## RECORD EXCERPTS:

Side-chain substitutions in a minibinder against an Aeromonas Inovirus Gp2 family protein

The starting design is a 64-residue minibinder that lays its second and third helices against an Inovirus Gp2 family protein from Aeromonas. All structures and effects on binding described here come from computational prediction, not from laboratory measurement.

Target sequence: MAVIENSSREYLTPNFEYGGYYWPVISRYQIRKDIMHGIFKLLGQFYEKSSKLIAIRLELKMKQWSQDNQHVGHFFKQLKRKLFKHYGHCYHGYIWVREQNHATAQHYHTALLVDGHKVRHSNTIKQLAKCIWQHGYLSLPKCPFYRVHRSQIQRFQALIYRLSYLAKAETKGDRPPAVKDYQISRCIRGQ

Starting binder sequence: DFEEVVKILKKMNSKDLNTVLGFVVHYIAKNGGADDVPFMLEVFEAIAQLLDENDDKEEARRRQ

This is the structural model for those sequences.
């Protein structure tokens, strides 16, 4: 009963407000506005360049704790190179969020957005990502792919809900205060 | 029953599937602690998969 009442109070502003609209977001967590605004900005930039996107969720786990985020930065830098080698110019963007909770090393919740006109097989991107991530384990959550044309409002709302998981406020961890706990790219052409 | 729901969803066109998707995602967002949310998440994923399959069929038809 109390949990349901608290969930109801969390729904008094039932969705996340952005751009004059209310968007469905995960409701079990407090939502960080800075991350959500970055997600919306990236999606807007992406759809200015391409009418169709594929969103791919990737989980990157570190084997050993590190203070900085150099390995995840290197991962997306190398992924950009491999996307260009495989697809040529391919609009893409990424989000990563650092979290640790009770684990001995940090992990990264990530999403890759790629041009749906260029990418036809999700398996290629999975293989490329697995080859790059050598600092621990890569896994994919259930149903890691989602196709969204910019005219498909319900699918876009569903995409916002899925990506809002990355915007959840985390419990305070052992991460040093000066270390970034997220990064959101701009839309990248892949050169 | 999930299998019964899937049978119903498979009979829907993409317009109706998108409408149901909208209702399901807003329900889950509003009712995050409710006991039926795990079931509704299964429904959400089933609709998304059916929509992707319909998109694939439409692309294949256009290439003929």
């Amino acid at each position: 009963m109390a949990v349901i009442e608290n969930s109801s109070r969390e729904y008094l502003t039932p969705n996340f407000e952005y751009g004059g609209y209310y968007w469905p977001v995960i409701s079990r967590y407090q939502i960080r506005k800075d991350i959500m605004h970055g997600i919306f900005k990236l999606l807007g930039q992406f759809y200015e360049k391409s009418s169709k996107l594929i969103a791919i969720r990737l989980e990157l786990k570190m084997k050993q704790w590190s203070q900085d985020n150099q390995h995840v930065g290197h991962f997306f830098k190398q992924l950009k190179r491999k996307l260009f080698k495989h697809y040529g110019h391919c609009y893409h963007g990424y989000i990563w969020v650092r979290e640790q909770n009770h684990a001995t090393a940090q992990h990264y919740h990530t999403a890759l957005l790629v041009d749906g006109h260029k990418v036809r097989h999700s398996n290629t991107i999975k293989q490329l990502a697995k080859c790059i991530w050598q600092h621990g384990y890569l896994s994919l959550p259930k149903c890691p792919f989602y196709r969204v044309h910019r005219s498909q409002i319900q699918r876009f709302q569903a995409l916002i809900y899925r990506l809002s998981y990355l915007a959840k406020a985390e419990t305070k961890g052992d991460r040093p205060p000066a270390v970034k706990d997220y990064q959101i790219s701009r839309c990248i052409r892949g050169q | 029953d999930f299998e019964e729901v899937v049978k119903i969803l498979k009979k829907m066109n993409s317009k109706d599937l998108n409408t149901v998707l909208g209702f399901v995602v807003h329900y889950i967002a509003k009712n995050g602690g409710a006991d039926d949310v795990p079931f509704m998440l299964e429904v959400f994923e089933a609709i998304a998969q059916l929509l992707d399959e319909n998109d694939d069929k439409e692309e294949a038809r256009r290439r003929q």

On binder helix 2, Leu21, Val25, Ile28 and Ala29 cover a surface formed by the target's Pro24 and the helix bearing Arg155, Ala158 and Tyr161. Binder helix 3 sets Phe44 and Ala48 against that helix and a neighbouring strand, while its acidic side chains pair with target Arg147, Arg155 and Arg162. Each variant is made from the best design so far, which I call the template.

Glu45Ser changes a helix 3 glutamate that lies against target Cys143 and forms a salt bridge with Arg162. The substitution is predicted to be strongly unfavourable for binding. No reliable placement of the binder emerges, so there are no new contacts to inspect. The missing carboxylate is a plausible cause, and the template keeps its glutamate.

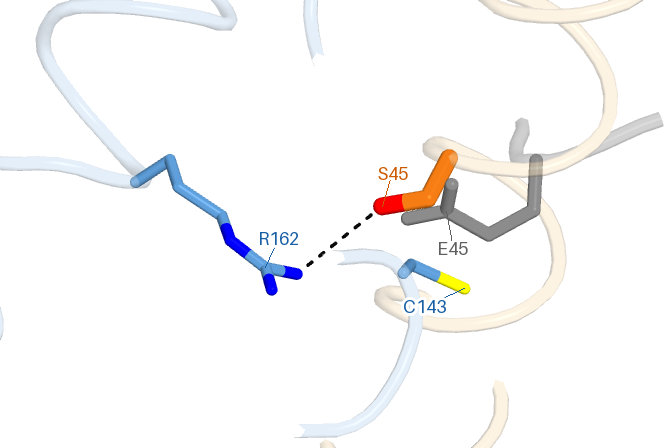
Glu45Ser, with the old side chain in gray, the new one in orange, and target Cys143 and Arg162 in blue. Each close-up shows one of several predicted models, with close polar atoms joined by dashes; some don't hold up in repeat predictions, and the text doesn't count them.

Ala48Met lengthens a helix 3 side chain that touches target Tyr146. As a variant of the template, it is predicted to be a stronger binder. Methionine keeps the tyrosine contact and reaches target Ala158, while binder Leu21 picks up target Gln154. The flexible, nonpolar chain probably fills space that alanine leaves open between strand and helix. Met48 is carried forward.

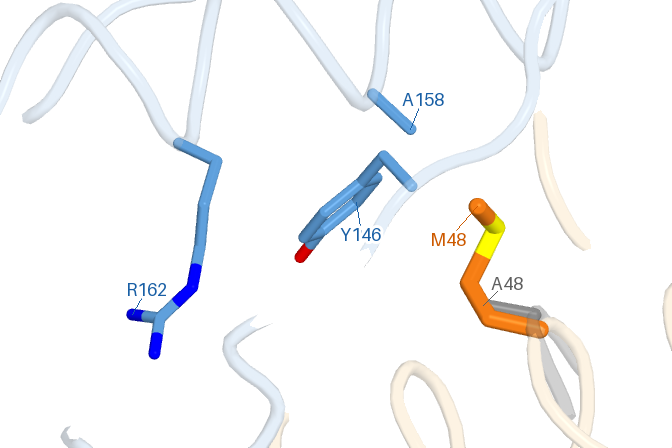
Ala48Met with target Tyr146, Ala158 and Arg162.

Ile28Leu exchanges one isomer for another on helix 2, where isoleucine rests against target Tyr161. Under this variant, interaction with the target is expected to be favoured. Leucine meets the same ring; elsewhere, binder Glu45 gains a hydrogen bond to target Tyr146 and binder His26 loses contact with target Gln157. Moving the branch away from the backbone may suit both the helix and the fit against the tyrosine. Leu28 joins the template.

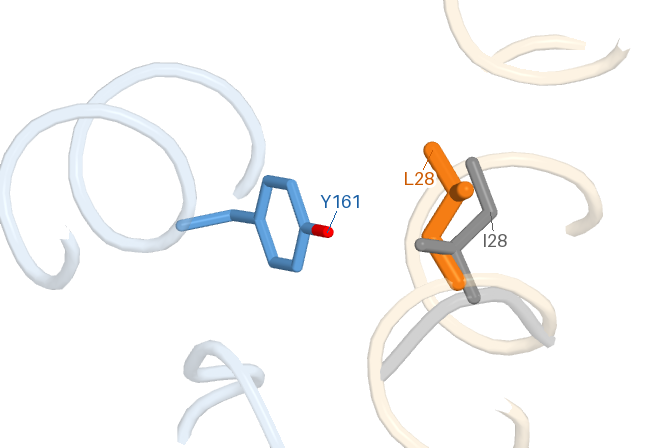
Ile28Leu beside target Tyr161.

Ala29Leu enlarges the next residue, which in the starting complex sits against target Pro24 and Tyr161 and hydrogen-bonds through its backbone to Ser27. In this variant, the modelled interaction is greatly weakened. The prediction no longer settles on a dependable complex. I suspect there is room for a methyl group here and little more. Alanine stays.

## DIRECTIONS:
Your answer should be a number only: the count of lines above in which the string "Aeromonas" appears.

## TASK RESULT:
2